Required action » Copy every entry exactly as it reads and exclude whatever pictures appear.

Data extract »
============
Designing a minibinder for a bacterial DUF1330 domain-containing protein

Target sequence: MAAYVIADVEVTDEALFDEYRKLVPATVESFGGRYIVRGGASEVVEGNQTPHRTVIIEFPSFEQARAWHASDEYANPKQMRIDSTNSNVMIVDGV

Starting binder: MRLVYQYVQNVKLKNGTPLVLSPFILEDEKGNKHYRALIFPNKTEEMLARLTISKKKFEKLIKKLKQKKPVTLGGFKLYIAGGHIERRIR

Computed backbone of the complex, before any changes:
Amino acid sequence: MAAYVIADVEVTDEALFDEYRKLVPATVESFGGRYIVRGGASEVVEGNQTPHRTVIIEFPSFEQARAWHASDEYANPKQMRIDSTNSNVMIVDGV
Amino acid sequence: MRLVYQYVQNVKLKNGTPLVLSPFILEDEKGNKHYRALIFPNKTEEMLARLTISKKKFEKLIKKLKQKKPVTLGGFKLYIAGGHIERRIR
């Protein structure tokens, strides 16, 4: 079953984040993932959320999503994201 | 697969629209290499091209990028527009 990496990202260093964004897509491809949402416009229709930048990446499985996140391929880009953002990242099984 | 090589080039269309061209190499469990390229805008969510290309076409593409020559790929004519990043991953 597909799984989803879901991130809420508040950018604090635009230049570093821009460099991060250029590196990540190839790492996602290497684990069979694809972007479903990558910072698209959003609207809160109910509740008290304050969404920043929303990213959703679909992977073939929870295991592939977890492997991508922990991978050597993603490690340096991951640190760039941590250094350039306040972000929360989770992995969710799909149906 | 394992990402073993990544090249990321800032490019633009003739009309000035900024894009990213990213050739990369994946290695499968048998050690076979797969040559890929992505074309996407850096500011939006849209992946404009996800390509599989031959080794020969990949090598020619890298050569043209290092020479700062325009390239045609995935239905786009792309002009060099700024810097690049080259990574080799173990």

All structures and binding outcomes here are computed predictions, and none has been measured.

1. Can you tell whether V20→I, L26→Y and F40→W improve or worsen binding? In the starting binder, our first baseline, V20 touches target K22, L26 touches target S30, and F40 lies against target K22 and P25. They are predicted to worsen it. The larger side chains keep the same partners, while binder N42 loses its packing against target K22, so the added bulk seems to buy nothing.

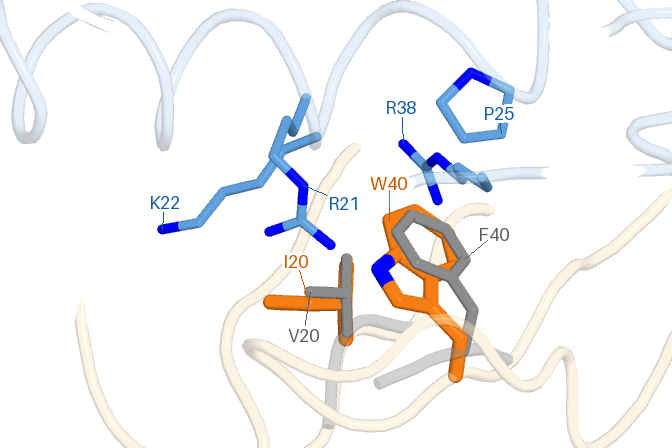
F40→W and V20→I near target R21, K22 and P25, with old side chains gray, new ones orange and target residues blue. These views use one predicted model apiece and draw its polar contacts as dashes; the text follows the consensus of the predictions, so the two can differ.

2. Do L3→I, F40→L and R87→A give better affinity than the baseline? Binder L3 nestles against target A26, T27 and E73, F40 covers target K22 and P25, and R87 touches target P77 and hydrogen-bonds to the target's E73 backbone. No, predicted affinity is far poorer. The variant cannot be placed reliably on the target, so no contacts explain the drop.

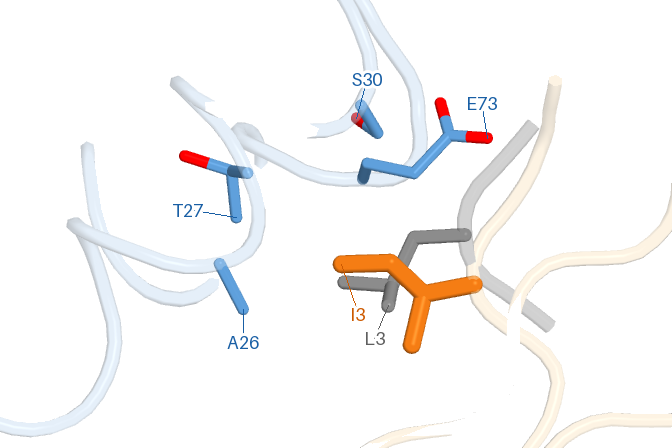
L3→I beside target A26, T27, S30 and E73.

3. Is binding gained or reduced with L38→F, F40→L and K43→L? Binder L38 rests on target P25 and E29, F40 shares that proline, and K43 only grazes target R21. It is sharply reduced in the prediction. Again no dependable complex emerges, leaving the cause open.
============
Response area »
Designing a minibinder for a bacterial DUF1330 domain-containing protein

Target sequence: MAAYVIADVEVTDEALFDEYRKLVPATVESFGGRYIVRGGASEVVEGNQTPHRTVIIEFPSFEQARAWHASDEYANPKQMRIDSTNSNVMIVDGV

Starting binder: MRLVYQYVQNVKLKNGTPLVLSPFILEDEKGNKHYRALIFPNKTEEMLARLTISKKKFEKLIKKLKQKKPVTLGGFKLYIAGGHIERRIR

Computed backbone of the complex, before any changes:
Amino acid sequence: MAAYVIADVEVTDEALFDEYRKLVPATVESFGGRYIVRGGASEVVEGNQTPHRTVIIEFPSFEQARAWHASDEYANPKQMRIDSTNSNVMIVDGV
Amino acid sequence: MRLVYQYVQNVKLKNGTPLVLSPFILEDEKGNKHYRALIFPNKTEEMLARLTISKKKFEKLIKKLKQKKPVTLGGFKLYIAGGHIERRIR
């Protein structure tokens, strides 16, 4: 079953984040993932959320999503994201 | 697969629209290499091209990028527009 990496990202260093964004897509491809949402416009229709930048990446499985996140391929880009953002990242099984 | 090589080039269309061209190499469990390229805008969510290309076409593409020559790929004519990043991953 597909799984989803879901991130809420508040950018604090635009230049570093821009460099991060250029590196990540190839790492996602290497684990069979694809972007479903990558910072698209959003609207809160109910509740008290304050969404920043929303990213959703679909992977073939929870295991592939977890492997991508922990991978050597993603490690340096991951640190760039941590250094350039306040972000929360989770992995969710799909149906 | 394992990402073993990544090249990321800032490019633009003739009309000035900024894009990213990213050739990369994946290695499968048998050690076979797969040559890929992505074309996407850096500011939006849209992946404009996800390509599989031959080794020969990949090598020619890298050569043209290092020479700062325009390239045609995935239905786009792309002009060099700024810097690049080259990574080799173990």

All structures and binding outcomes here are computed predictions, and none has been measured.

1. Can you tell whether V20→I, L26→Y and F40→W improve or worsen binding? In the starting binder, our first baseline, V20 touches target K22, L26 touches target S30, and F40 lies against target K22 and P25. They are predicted to worsen it. The larger side chains keep the same partners, while binder N42 loses its packing against target K22, so the added bulk seems to buy nothing.

F40→W and V20→I near target R21, K22 and P25, with old side chains gray, new ones orange and target residues blue. These views use one predicted model apiece and draw its polar contacts as dashes; the text follows the consensus of the predictions, so the two can differ.

2. Do L3→I, F40→L and R87→A give better affinity than the baseline? Binder L3 nestles against target A26, T27 and E73, F40 covers target K22 and P25, and R87 touches target P77 and hydrogen-bonds to the target's E73 backbone. No, predicted affinity is far poorer. The variant cannot be placed reliably on the target, so no contacts explain the drop.

L3→I beside target A26, T27, S30 and E73.

3. Is binding gained or reduced with L38→F, F40→L and K43→L? Binder L38 rests on target P25 and E29, F40 shares that proline, and K43 only grazes target R21. It is sharply reduced in the prediction. Again no dependable complex emerges, leaving the cause open.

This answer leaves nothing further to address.